Primary actions required by SB712 were listed in a news release by Governor Desantis’ staff in June 2020 as:
- Regulation of septic systems as a source of nutrients and transfer of oversight from the Florida Department of Health (DOH) to the Florida Department of Environmental Protection (DEP).
- Contingency plans for power outages to minimize discharges of untreated wastewater for all sewage disposal facilities.
- Provision of financial records from all sanitary sewage disposal facilities so that DEP can ensure funds are being allocated to infrastructure upgrades, repairs, and maintenance that prevent systems from falling into states of disrepair.
- Detailed documentation of fertilizer use by agricultural operations to ensure compliance with Best Management Practices (BMPs) and aid in evaluation of their effectiveness.
- Updated stormwater rules and design criteria to improve the performance of stormwater systems statewide to specifically address nutrients.
How does the bill impact septic system regulation?
The transfer of the Onsite Sewage Program (OSP) (commonly known as the septic system program) from DOH to DEP becomes effective on July 1, 2021. So far, DOH and DEP submitted a report to the Governor and Legislature at the end of 2020 with recommendations on how this transfer should take place.

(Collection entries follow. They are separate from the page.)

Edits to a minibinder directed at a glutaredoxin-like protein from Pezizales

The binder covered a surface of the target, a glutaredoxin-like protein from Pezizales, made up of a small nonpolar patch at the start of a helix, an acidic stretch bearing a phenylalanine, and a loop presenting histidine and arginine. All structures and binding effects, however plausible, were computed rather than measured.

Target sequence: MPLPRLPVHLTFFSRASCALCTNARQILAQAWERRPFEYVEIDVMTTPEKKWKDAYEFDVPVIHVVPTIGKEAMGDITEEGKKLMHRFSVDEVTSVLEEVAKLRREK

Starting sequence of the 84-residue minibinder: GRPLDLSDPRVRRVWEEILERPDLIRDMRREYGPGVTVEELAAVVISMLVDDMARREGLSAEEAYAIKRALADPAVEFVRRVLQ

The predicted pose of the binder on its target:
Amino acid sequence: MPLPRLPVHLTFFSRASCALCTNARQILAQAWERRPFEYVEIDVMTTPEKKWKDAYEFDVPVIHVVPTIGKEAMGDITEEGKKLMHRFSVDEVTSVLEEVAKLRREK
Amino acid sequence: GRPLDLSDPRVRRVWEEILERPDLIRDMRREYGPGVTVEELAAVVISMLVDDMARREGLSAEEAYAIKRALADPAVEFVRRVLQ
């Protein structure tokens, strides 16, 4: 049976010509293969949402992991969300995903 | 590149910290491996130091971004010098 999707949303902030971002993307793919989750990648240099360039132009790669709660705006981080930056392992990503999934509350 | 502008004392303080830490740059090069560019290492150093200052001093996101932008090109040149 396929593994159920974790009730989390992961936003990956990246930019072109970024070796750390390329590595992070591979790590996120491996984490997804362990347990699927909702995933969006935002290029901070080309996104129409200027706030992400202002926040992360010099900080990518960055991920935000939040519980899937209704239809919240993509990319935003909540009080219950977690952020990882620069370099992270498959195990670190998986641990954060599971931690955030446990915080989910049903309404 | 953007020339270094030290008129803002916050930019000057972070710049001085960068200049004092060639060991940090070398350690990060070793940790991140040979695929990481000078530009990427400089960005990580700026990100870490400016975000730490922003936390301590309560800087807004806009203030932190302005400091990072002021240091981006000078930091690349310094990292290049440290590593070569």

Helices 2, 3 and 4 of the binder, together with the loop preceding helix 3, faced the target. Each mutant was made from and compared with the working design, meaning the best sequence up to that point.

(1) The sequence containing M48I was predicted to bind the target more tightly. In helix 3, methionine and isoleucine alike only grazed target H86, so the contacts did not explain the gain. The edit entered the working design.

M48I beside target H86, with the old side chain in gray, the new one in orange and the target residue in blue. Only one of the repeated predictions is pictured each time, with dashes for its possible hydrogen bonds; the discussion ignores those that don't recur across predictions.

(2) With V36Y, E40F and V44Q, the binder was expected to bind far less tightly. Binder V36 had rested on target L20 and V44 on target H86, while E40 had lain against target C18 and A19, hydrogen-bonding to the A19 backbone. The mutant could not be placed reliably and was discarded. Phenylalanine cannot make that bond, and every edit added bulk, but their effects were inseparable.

They recommend that county DOH employees working in the OSP continue implementing the program as DOH-employees, but that the onsite sewage program office in the State Health Office transfer to DEP and continue working from there. DOH created an OSP Transfer web page where updates and documents related to the transfer are posted.
How does the bill impact agricultural operations?
SB 712 affects all landowners and producers enrolled in the Florida Department of Agriculture and Consumer Services (FDACS) BMP Program. Under this bill:
- Every two years FDACS will make an onsite implementation verification (IV) visit to land enrolled in the BMP program to ensure that BMPs are properly implemented. These visits will be coordinated between the producer and field staff from FDACS Office of Agriculture and Water Policy (OAWP).
- During these visits (and as they have done in the past), field staff will review records that producers are required to keep under the BMP program.
- Field staff will also collect information on nitrogen and phosphorus application. FDACS has created a specific form, the Nutrient Application Record Keeping Form or NARF where producers will record quantities of N and P applied. FDACS field staff will retain a copy of the NARF during the IV visit.
FDACS-OAWP prepared a thorough document with responses to SB 712 Frequently Asked Questions (FAQ’s). It includes responses to questions about site visits, the NARF and record keeping, why FDACS is collecting nutrient records and what will be done with this information. The fertilizer records collected are not public information, and are protected under the public records exemption (Section 403.067 Florida Statutes). For areas that fall under a Basin Management Action Plan (like the Jackson Blue and Wakulla Springs Basins in the Florida Panhandle), FDACS will combine the nitrogen and phosphorus application data from all enrolled properties (total pounds of N and P applied within the BMAP). It will then send the aggregated nutrient application information to FDEP.
Details of how all aspects of SB 712 will be implemented are still being worked out and we should continue to hear more in the coming months.